═════ MATERIALS PROVIDED

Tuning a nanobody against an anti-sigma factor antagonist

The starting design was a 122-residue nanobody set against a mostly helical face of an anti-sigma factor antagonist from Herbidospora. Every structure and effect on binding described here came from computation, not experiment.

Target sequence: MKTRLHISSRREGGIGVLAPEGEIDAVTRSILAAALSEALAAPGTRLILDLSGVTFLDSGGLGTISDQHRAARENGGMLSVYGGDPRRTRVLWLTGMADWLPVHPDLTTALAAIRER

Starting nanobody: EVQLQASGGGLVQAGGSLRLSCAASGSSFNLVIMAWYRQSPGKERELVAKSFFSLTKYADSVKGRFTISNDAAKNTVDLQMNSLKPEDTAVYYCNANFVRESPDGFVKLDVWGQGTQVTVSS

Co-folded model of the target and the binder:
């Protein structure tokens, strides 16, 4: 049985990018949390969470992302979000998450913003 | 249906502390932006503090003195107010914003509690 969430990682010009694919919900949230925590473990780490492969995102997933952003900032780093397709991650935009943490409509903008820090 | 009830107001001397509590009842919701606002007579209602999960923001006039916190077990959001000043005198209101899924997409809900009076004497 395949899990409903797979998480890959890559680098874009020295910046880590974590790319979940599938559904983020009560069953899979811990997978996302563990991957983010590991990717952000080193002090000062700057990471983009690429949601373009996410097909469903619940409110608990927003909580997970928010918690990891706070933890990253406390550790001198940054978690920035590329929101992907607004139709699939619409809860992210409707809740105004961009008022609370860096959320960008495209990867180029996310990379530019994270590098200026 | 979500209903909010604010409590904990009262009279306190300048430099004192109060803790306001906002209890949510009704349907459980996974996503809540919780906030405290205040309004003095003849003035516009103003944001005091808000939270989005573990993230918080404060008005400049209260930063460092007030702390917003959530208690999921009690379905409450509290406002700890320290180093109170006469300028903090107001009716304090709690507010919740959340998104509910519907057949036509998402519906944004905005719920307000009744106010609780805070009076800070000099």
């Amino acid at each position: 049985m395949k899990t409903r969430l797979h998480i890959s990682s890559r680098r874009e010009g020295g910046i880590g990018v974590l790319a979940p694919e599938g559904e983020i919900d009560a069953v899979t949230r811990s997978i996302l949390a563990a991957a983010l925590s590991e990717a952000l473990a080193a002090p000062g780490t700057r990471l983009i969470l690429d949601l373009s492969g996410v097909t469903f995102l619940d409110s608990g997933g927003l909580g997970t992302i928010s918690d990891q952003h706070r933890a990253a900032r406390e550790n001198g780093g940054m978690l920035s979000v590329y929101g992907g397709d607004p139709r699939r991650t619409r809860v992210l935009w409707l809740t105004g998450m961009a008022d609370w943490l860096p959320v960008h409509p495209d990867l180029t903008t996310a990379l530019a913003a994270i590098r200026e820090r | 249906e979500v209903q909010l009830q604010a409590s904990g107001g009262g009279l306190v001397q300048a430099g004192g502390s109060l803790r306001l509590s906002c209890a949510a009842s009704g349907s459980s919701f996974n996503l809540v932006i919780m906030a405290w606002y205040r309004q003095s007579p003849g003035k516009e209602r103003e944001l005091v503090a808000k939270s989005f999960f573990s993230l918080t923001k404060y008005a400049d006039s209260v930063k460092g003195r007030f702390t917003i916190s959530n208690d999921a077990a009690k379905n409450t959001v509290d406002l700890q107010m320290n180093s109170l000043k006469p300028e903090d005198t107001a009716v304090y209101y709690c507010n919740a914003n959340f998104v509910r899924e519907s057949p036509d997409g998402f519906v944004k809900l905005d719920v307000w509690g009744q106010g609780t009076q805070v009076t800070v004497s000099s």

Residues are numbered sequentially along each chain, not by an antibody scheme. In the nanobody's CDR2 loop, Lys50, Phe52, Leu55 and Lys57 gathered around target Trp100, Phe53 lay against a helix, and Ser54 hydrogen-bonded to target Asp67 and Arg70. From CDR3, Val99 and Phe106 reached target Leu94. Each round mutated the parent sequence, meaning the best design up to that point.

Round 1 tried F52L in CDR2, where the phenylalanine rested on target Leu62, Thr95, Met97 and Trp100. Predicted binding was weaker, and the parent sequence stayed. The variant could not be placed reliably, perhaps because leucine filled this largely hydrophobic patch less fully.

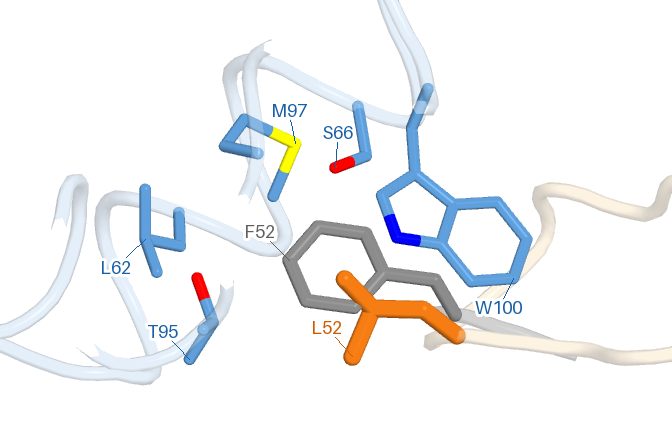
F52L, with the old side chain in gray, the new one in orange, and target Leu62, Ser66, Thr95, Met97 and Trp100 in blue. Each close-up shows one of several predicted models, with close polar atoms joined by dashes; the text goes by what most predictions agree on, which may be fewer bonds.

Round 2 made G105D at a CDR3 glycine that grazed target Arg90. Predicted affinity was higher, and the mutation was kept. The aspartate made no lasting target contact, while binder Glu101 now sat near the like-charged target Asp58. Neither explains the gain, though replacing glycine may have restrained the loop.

══════════

### WORK TO COMPLETE
Output the records verbatim, every one of them, and keep the pictures out.

### WRITTEN SOLUTION
Tuning a nanobody against an anti-sigma factor antagonist

The starting design was a 122-residue nanobody set against a mostly helical face of an anti-sigma factor antagonist from Herbidospora. Every structure and effect on binding described here came from computation, not experiment.

Target sequence: MKTRLHISSRREGGIGVLAPEGEIDAVTRSILAAALSEALAAPGTRLILDLSGVTFLDSGGLGTISDQHRAARENGGMLSVYGGDPRRTRVLWLTGMADWLPVHPDLTTALAAIRER

Starting nanobody: EVQLQASGGGLVQAGGSLRLSCAASGSSFNLVIMAWYRQSPGKERELVAKSFFSLTKYADSVKGRFTISNDAAKNTVDLQMNSLKPEDTAVYYCNANFVRESPDGFVKLDVWGQGTQVTVSS

Co-folded model of the target and the binder:
């Protein structure tokens, strides 16, 4: 049985990018949390969470992302979000998450913003 | 249906502390932006503090003195107010914003509690 969430990682010009694919919900949230925590473990780490492969995102997933952003900032780093397709991650935009943490409509903008820090 | 009830107001001397509590009842919701606002007579209602999960923001006039916190077990959001000043005198209101899924997409809900009076004497 395949899990409903797979998480890959890559680098874009020295910046880590974590790319979940599938559904983020009560069953899979811990997978996302563990991957983010590991990717952000080193002090000062700057990471983009690429949601373009996410097909469903619940409110608990927003909580997970928010918690990891706070933890990253406390550790001198940054978690920035590329929101992907607004139709699939619409809860992210409707809740105004961009008022609370860096959320960008495209990867180029996310990379530019994270590098200026 | 979500209903909010604010409590904990009262009279306190300048430099004192109060803790306001906002209890949510009704349907459980996974996503809540919780906030405290205040309004003095003849003035516009103003944001005091808000939270989005573990993230918080404060008005400049209260930063460092007030702390917003959530208690999921009690379905409450509290406002700890320290180093109170006469300028903090107001009716304090709690507010919740959340998104509910519907057949036509998402519906944004905005719920307000009744106010609780805070009076800070000099």
């Amino acid at each position: 049985m395949k899990t409903r969430l797979h998480i890959s990682s890559r680098r874009e010009g020295g910046i880590g990018v974590l790319a979940p694919e599938g559904e983020i919900d009560a069953v899979t949230r811990s997978i996302l949390a563990a991957a983010l925590s590991e990717a952000l473990a080193a002090p000062g780490t700057r990471l983009i969470l690429d949601l373009s492969g996410v097909t469903f995102l619940d409110s608990g997933g927003l909580g997970t992302i928010s918690d990891q952003h706070r933890a990253a900032r406390e550790n001198g780093g940054m978690l920035s979000v590329y929101g992907g397709d607004p139709r699939r991650t619409r809860v992210l935009w409707l809740t105004g998450m961009a008022d609370w943490l860096p959320v960008h409509p495209d990867l180029t903008t996310a990379l530019a913003a994270i590098r200026e820090r | 249906e979500v209903q909010l009830q604010a409590s904990g107001g009262g009279l306190v001397q300048a430099g004192g502390s109060l803790r306001l509590s906002c209890a949510a009842s009704g349907s459980s919701f996974n996503l809540v932006i919780m906030a405290w606002y205040r309004q003095s007579p003849g003035k516009e209602r103003e944001l005091v503090a808000k939270s989005f999960f573990s993230l918080t923001k404060y008005a400049d006039s209260v930063k460092g003195r007030f702390t917003i916190s959530n208690d999921a077990a009690k379905n409450t959001v509290d406002l700890q107010m320290n180093s109170l000043k006469p300028e903090d005198t107001a009716v304090y209101y709690c507010n919740a914003n959340f998104v509910r899924e519907s057949p036509d997409g998402f519906v944004k809900l905005d719920v307000w509690g009744q106010g609780t009076q805070v009076t800070v004497s000099s």

Residues are numbered sequentially along each chain, not by an antibody scheme. In the nanobody's CDR2 loop, Lys50, Phe52, Leu55 and Lys57 gathered around target Trp100, Phe53 lay against a helix, and Ser54 hydrogen-bonded to target Asp67 and Arg70. From CDR3, Val99 and Phe106 reached target Leu94. Each round mutated the parent sequence, meaning the best design up to that point.

Round 1 tried F52L in CDR2, where the phenylalanine rested on target Leu62, Thr95, Met97 and Trp100. Predicted binding was weaker, and the parent sequence stayed. The variant could not be placed reliably, perhaps because leucine filled this largely hydrophobic patch less fully.

F52L, with the old side chain in gray, the new one in orange, and target Leu62, Ser66, Thr95, Met97 and Trp100 in blue. Each close-up shows one of several predicted models, with close polar atoms joined by dashes; the text goes by what most predictions agree on, which may be fewer bonds.

Round 2 made G105D at a CDR3 glycine that grazed target Arg90. Predicted affinity was higher, and the mutation was kept. The aspartate made no lasting target contact, while binder Glu101 now sat near the like-charged target Asp58. Neither explains the gain, though replacing glycine may have restrained the loop.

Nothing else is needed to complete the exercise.